[Entries taken from a collection]
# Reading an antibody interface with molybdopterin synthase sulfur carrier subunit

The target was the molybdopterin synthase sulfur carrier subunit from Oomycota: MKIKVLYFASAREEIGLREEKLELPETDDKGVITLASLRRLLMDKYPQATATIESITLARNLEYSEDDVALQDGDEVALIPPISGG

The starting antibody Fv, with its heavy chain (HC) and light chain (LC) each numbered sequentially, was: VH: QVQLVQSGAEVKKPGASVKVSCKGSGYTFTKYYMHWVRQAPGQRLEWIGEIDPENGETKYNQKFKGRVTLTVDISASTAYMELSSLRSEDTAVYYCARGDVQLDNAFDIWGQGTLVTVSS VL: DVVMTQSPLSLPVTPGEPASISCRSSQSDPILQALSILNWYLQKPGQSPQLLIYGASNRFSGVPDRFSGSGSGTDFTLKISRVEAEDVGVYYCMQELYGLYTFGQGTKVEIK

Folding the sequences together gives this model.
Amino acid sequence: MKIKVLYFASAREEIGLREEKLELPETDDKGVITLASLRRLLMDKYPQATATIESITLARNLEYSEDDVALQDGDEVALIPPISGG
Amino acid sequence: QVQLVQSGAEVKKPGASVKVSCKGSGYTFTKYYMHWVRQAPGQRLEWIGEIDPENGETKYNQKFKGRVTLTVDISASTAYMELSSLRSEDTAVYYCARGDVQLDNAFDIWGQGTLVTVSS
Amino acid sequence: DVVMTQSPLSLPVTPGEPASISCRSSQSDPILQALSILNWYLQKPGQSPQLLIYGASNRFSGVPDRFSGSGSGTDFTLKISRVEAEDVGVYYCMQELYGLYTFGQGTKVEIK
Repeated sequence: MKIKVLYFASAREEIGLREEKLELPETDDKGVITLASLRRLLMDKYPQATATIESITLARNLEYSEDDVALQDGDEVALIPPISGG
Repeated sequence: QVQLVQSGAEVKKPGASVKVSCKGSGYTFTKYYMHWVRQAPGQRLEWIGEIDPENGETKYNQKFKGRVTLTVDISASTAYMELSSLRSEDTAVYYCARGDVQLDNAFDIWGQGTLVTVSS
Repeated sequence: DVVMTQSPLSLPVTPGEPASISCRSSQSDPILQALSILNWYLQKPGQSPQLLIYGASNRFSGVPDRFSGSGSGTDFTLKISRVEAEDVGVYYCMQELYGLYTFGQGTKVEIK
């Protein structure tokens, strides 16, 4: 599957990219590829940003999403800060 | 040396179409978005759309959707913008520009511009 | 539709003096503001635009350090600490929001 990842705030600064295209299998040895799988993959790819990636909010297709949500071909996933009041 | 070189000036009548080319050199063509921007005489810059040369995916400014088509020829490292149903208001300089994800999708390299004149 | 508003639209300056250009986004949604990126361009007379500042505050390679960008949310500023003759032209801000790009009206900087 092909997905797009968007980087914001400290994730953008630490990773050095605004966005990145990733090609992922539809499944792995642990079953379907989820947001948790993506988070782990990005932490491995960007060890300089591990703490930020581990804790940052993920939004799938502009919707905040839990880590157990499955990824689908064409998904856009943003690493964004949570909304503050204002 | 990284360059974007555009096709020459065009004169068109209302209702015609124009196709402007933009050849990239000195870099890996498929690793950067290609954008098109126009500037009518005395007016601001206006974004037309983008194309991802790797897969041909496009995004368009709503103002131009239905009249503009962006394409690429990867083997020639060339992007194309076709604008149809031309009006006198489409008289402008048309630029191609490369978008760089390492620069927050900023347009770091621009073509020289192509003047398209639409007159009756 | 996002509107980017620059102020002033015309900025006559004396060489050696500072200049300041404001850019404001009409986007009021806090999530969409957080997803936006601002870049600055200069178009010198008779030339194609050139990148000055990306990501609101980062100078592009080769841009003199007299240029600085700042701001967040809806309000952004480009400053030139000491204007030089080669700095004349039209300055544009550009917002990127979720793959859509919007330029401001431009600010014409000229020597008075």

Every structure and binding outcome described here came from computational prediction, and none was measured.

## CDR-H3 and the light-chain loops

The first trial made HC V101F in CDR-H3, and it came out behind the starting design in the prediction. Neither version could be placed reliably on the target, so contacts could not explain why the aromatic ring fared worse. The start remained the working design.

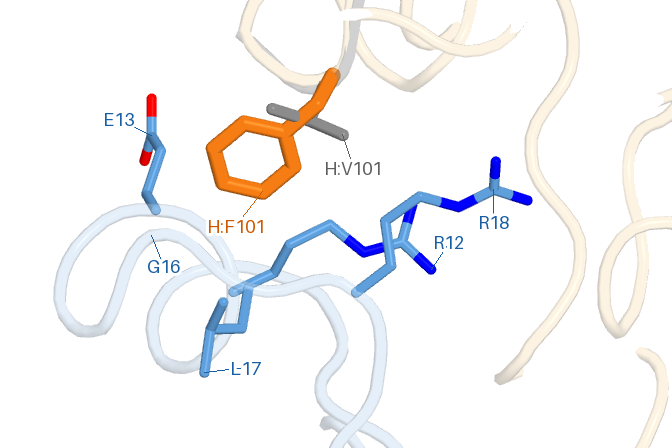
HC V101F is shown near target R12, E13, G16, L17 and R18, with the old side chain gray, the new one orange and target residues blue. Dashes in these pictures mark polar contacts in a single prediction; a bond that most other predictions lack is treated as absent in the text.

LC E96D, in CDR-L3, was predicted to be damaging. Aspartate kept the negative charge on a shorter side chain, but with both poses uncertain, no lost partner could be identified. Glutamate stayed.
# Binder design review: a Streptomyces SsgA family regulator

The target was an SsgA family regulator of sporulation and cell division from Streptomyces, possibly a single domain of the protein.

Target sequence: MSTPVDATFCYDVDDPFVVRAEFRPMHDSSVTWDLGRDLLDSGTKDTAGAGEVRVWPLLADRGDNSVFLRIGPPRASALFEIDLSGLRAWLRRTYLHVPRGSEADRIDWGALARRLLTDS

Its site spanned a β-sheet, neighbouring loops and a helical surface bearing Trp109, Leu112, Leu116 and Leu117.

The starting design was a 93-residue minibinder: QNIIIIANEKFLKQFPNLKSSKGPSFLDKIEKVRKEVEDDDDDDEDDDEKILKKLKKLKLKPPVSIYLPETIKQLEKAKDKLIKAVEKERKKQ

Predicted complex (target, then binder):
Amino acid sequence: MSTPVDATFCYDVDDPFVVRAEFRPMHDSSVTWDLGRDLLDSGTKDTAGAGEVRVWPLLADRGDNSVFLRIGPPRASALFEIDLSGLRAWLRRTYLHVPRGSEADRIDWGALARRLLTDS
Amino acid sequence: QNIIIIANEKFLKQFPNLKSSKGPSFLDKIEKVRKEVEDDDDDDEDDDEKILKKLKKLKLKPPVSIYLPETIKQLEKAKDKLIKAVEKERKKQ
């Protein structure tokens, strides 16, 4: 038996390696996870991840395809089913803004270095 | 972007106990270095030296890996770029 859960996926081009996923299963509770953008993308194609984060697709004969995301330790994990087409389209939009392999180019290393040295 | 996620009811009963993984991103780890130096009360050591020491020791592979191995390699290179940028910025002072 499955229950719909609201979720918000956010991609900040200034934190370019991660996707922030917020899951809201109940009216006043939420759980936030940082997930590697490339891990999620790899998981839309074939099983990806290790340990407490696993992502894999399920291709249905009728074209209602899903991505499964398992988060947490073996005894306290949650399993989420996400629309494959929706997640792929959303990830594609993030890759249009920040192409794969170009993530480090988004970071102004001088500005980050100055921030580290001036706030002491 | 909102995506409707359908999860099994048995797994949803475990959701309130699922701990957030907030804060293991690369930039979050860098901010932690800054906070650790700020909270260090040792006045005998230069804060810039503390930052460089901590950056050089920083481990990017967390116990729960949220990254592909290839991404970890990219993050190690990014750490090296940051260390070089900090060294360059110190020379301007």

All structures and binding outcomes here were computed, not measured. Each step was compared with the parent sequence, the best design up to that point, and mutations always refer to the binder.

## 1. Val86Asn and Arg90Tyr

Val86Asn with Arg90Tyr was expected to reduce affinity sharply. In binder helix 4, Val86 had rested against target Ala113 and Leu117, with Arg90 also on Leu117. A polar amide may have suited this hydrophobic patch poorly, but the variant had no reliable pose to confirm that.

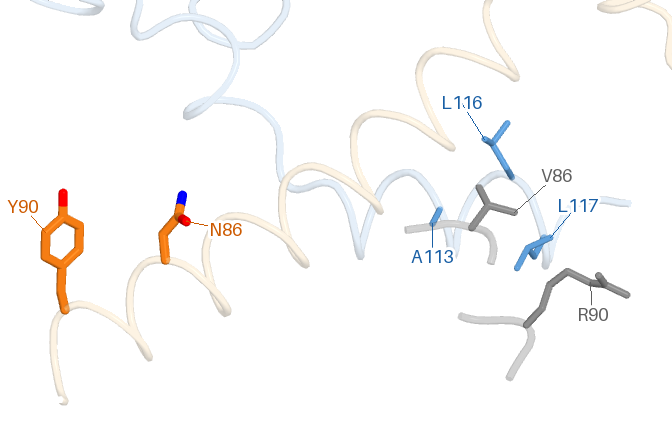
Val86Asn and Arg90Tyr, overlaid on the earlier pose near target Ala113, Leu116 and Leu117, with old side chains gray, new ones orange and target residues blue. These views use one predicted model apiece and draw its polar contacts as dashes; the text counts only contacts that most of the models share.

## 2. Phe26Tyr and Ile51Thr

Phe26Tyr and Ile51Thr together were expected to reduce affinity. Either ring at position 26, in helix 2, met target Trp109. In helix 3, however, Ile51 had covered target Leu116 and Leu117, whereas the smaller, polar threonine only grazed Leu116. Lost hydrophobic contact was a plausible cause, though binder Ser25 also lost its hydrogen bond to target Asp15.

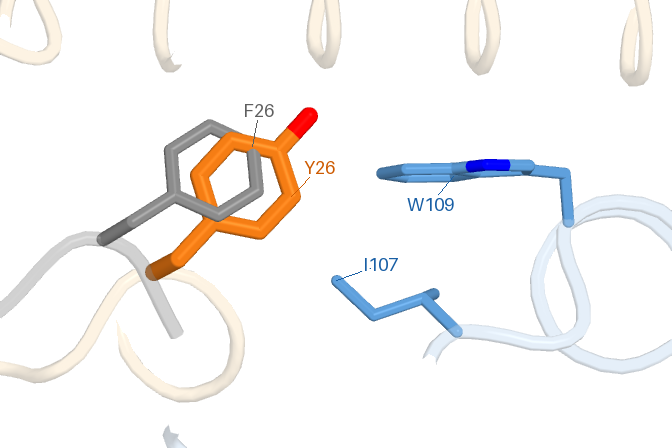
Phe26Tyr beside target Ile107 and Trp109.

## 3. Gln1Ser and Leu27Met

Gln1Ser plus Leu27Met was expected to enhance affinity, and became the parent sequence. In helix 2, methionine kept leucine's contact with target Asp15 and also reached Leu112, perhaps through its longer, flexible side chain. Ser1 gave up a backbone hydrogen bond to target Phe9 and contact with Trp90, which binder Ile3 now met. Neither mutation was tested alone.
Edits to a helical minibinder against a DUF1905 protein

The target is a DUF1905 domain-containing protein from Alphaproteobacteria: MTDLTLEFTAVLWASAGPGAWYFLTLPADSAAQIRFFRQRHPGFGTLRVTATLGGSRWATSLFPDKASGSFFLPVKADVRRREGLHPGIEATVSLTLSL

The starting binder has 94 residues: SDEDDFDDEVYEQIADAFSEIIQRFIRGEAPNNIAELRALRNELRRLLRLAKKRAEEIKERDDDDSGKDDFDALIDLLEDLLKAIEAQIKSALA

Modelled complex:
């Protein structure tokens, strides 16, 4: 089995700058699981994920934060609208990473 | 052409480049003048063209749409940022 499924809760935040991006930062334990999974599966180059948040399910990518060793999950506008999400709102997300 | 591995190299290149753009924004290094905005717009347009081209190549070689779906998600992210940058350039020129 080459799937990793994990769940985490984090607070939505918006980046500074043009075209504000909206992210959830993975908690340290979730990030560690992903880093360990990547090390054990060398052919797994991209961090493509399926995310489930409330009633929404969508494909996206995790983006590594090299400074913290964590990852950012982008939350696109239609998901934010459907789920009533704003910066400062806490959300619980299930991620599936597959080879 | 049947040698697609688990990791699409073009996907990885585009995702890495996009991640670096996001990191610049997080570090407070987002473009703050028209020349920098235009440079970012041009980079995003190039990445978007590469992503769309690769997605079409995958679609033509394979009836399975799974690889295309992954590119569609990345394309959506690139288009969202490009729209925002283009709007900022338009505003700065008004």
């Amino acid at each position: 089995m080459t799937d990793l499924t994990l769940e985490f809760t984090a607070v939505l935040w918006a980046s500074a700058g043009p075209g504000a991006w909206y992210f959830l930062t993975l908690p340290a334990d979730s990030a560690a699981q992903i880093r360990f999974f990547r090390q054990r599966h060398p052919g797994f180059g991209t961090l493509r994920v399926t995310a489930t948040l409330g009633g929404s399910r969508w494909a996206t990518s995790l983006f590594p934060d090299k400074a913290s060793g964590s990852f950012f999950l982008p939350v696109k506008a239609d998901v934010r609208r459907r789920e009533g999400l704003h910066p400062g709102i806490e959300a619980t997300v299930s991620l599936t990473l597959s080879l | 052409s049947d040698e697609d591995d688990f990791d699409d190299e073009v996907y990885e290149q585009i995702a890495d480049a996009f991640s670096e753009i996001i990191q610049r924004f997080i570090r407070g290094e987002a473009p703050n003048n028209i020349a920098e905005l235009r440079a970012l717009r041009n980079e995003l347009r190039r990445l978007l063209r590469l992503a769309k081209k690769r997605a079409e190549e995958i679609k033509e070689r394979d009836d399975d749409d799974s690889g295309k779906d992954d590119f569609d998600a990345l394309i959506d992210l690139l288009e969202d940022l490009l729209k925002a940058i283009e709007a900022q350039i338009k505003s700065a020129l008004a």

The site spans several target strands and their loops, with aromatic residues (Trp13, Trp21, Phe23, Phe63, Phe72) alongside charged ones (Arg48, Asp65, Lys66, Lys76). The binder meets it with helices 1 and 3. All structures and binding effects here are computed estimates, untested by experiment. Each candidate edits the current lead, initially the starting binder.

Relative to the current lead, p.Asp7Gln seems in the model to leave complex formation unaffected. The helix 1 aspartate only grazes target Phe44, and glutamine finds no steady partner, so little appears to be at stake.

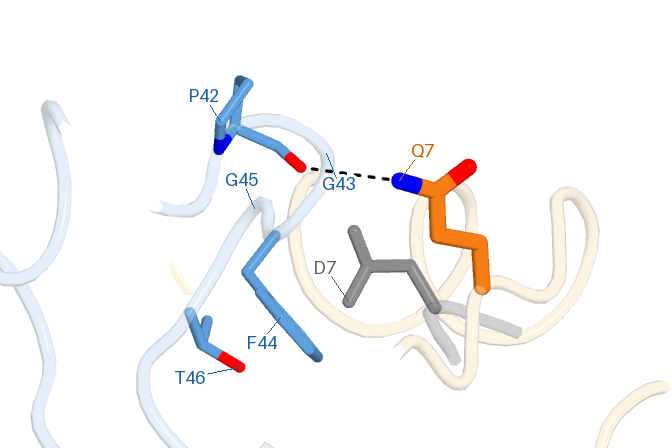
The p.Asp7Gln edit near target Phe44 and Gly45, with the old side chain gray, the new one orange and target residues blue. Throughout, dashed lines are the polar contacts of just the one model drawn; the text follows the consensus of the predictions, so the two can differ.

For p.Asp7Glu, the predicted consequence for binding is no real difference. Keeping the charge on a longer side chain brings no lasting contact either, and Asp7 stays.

### Problem requirements
Could you reproduce, exactly, every line above from the line with "The starting antibody" to the line with "Folding the sequences", and no other line? Both ends count.

### Task solution
The starting antibody Fv, with its heavy chain (HC) and light chain (LC) each numbered sequentially, was: VH: QVQLVQSGAEVKKPGASVKVSCKGSGYTFTKYYMHWVRQAPGQRLEWIGEIDPENGETKYNQKFKGRVTLTVDISASTAYMELSSLRSEDTAVYYCARGDVQLDNAFDIWGQGTLVTVSS VL: DVVMTQSPLSLPVTPGEPASISCRSSQSDPILQALSILNWYLQKPGQSPQLLIYGASNRFSGVPDRFSGSGSGTDFTLKISRVEAEDVGVYYCMQELYGLYTFGQGTKVEIK

Folding the sequences together gives this model.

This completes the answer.